WORK REQUEST -
Once the line holding "Round 7 isolated" is found in the entries below, transcribe exactly every line up to and including the one holding "K65E, in round", but leave out the pictures.
----------
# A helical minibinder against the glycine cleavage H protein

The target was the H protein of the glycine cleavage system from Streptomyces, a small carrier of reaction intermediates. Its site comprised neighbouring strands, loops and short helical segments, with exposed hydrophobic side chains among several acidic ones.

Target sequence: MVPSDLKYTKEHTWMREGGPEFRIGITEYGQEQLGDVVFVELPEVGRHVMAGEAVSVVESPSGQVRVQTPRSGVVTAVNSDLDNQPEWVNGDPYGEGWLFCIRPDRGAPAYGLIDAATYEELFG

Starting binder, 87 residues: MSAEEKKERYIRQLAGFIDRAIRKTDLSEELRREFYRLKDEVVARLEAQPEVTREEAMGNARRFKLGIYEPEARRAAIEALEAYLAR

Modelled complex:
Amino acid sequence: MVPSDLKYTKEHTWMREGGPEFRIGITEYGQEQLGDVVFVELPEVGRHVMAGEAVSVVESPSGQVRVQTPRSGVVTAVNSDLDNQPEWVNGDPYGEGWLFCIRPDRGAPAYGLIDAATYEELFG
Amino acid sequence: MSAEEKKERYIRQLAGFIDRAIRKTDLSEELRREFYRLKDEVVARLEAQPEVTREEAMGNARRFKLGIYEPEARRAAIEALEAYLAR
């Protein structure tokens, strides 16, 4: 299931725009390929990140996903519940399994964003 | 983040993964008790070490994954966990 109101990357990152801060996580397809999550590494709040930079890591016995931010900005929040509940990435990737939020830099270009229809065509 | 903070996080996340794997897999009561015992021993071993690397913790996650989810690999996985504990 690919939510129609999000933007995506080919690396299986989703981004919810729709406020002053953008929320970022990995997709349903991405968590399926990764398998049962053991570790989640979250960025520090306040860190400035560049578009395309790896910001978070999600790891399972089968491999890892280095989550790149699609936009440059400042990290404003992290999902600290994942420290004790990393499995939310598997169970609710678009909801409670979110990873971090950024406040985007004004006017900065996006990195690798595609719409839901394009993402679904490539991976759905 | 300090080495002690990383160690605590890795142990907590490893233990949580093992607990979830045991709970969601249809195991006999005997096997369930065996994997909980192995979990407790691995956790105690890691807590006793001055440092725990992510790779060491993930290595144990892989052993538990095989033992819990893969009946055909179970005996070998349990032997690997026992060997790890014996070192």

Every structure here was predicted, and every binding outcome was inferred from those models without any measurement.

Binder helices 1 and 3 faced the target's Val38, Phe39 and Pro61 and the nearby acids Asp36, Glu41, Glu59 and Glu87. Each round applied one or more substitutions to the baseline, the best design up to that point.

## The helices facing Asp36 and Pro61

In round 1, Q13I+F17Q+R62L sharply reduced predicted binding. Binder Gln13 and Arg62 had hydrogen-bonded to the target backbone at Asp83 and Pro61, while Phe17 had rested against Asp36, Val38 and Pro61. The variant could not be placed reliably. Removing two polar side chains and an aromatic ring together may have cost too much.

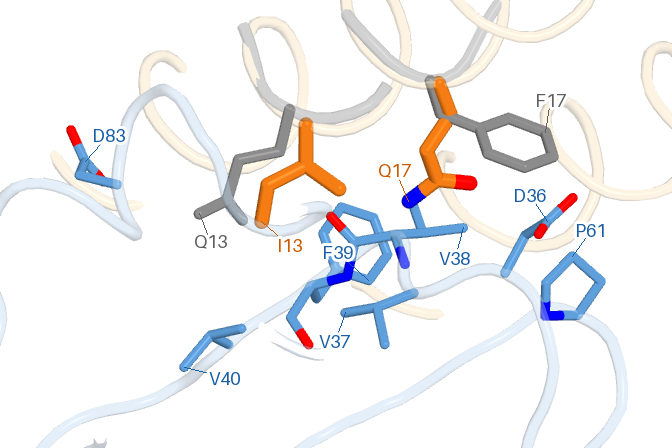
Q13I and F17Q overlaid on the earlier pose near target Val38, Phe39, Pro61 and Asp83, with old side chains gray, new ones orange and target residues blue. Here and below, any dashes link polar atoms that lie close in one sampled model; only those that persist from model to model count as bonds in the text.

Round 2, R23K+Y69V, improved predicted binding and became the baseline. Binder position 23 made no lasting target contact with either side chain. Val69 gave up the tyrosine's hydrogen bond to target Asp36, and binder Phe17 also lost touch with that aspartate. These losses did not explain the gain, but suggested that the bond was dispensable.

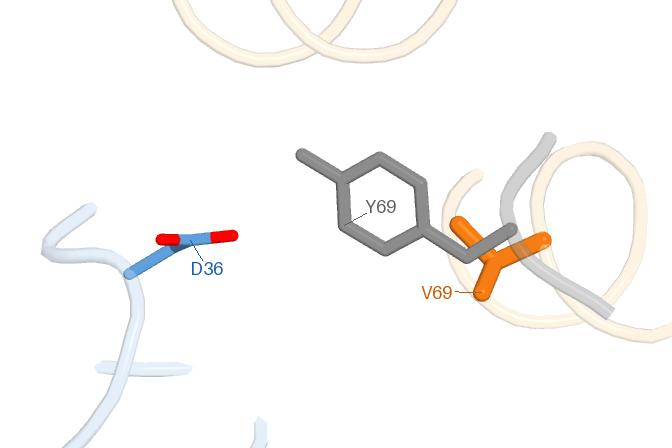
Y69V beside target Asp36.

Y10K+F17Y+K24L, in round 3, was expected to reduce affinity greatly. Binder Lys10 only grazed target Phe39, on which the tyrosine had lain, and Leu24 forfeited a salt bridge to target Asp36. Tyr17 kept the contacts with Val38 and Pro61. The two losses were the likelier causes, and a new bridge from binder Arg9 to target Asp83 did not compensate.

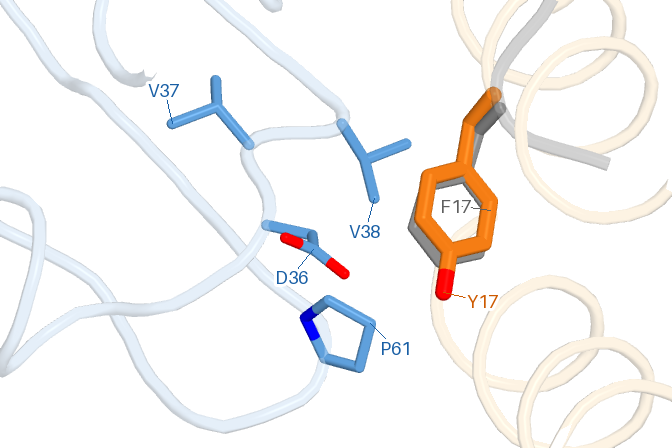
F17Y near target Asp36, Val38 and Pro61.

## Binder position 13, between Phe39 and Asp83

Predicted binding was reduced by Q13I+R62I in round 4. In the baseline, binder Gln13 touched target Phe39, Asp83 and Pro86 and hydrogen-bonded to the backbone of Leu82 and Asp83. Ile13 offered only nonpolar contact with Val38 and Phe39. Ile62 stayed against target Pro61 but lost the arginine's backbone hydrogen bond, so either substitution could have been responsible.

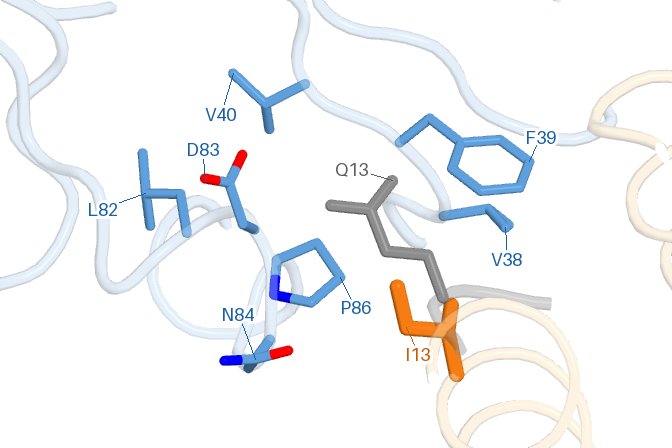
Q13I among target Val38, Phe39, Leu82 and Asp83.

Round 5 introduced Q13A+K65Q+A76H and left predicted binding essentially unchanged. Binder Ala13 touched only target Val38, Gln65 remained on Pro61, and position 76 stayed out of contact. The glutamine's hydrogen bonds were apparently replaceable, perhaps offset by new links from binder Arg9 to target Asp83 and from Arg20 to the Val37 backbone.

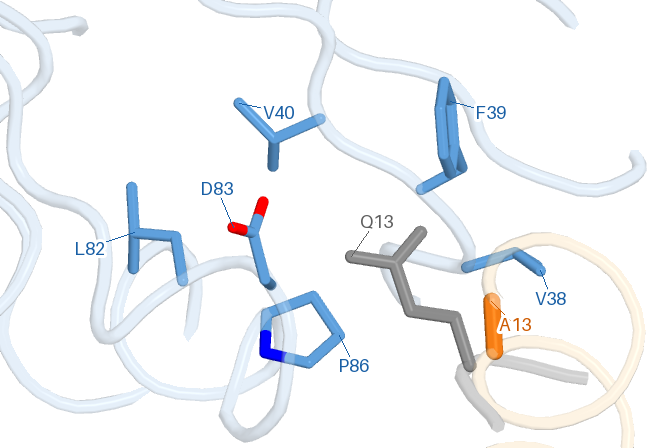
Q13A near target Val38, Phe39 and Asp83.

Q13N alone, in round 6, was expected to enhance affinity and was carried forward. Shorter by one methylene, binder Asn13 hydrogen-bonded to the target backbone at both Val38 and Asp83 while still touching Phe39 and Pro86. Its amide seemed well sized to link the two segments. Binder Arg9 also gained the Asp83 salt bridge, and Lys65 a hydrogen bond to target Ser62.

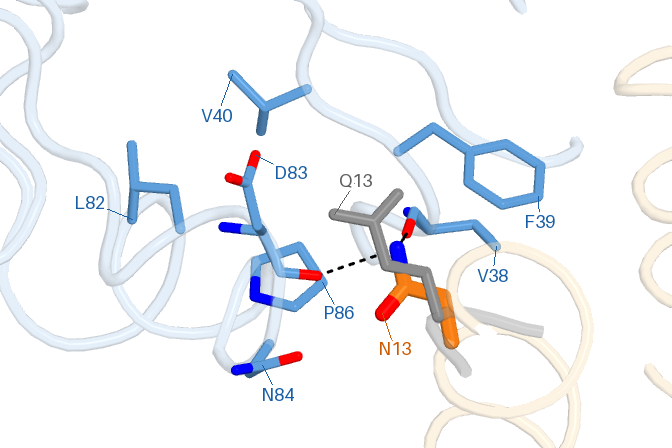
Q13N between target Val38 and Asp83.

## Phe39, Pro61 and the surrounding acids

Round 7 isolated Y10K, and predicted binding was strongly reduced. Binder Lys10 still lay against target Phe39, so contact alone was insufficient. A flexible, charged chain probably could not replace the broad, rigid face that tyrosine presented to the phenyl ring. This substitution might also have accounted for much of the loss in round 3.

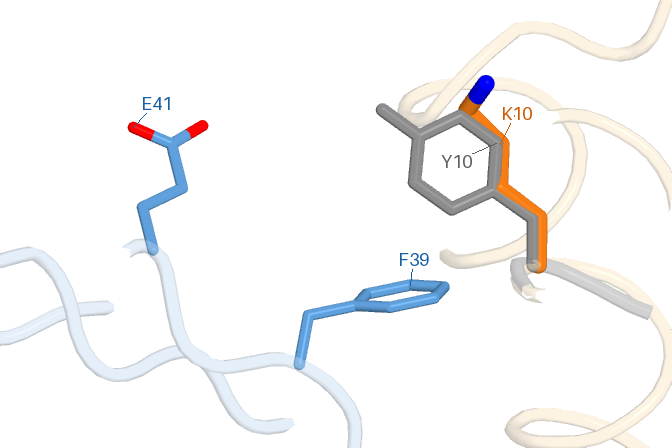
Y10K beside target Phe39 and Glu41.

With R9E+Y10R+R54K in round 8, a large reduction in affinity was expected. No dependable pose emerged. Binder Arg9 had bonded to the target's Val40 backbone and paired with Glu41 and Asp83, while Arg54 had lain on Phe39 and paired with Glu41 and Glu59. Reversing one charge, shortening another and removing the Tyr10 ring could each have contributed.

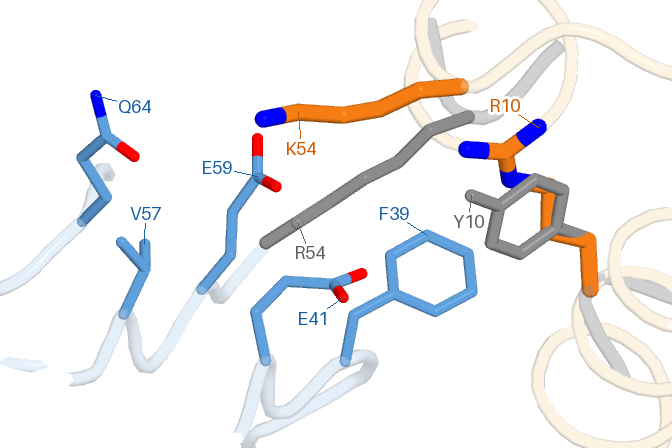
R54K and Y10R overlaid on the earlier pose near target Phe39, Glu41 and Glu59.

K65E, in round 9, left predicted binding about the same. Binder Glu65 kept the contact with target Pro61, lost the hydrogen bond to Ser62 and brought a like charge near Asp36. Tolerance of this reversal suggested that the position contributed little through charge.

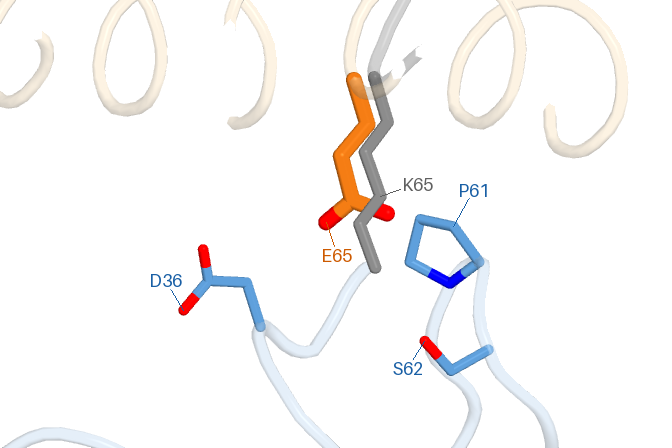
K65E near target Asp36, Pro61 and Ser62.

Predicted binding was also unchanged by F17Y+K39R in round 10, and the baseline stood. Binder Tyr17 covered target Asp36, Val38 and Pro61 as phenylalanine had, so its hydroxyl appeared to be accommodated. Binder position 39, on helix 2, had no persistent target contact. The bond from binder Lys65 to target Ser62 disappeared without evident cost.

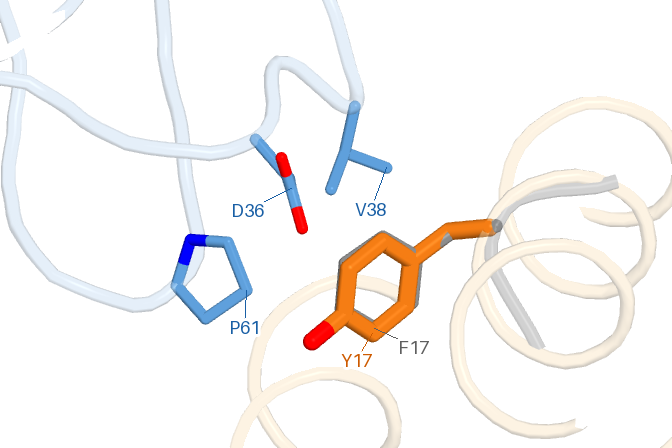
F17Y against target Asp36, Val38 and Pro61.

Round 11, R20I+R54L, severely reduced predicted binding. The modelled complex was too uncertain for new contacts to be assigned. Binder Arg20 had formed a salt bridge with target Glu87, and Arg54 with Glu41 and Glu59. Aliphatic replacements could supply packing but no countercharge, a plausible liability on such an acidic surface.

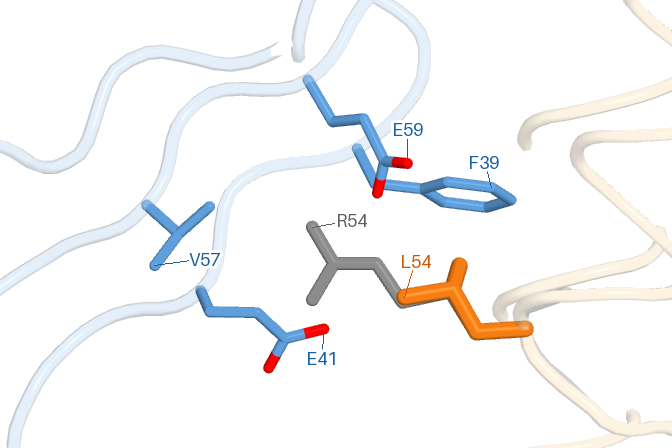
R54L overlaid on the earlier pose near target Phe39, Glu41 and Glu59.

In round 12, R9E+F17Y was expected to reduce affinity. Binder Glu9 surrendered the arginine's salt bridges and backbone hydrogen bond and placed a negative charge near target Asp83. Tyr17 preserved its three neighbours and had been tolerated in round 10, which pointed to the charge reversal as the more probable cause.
----------
SOLUTION FOR THIS EXERCISE -
Round 7 isolated Y10K, and predicted binding was strongly reduced. Binder Lys10 still lay against target Phe39, so contact alone was insufficient. A flexible, charged chain probably could not replace the broad, rigid face that tyrosine presented to the phenyl ring. This substitution might also have accounted for much of the loss in round 3.

Y10K beside target Phe39 and Glu41.

With R9E+Y10R+R54K in round 8, a large reduction in affinity was expected. No dependable pose emerged. Binder Arg9 had bonded to the target's Val40 backbone and paired with Glu41 and Asp83, while Arg54 had lain on Phe39 and paired with Glu41 and Glu59. Reversing one charge, shortening another and removing the Tyr10 ring could each have contributed.

R54K and Y10R overlaid on the earlier pose near target Phe39, Glu41 and Glu59.

K65E, in round 9, left predicted binding about the same. Binder Glu65 kept the contact with target Pro61, lost the hydrogen bond to Ser62 and brought a like charge near Asp36. Tolerance of this reversal suggested that the position contributed little through charge.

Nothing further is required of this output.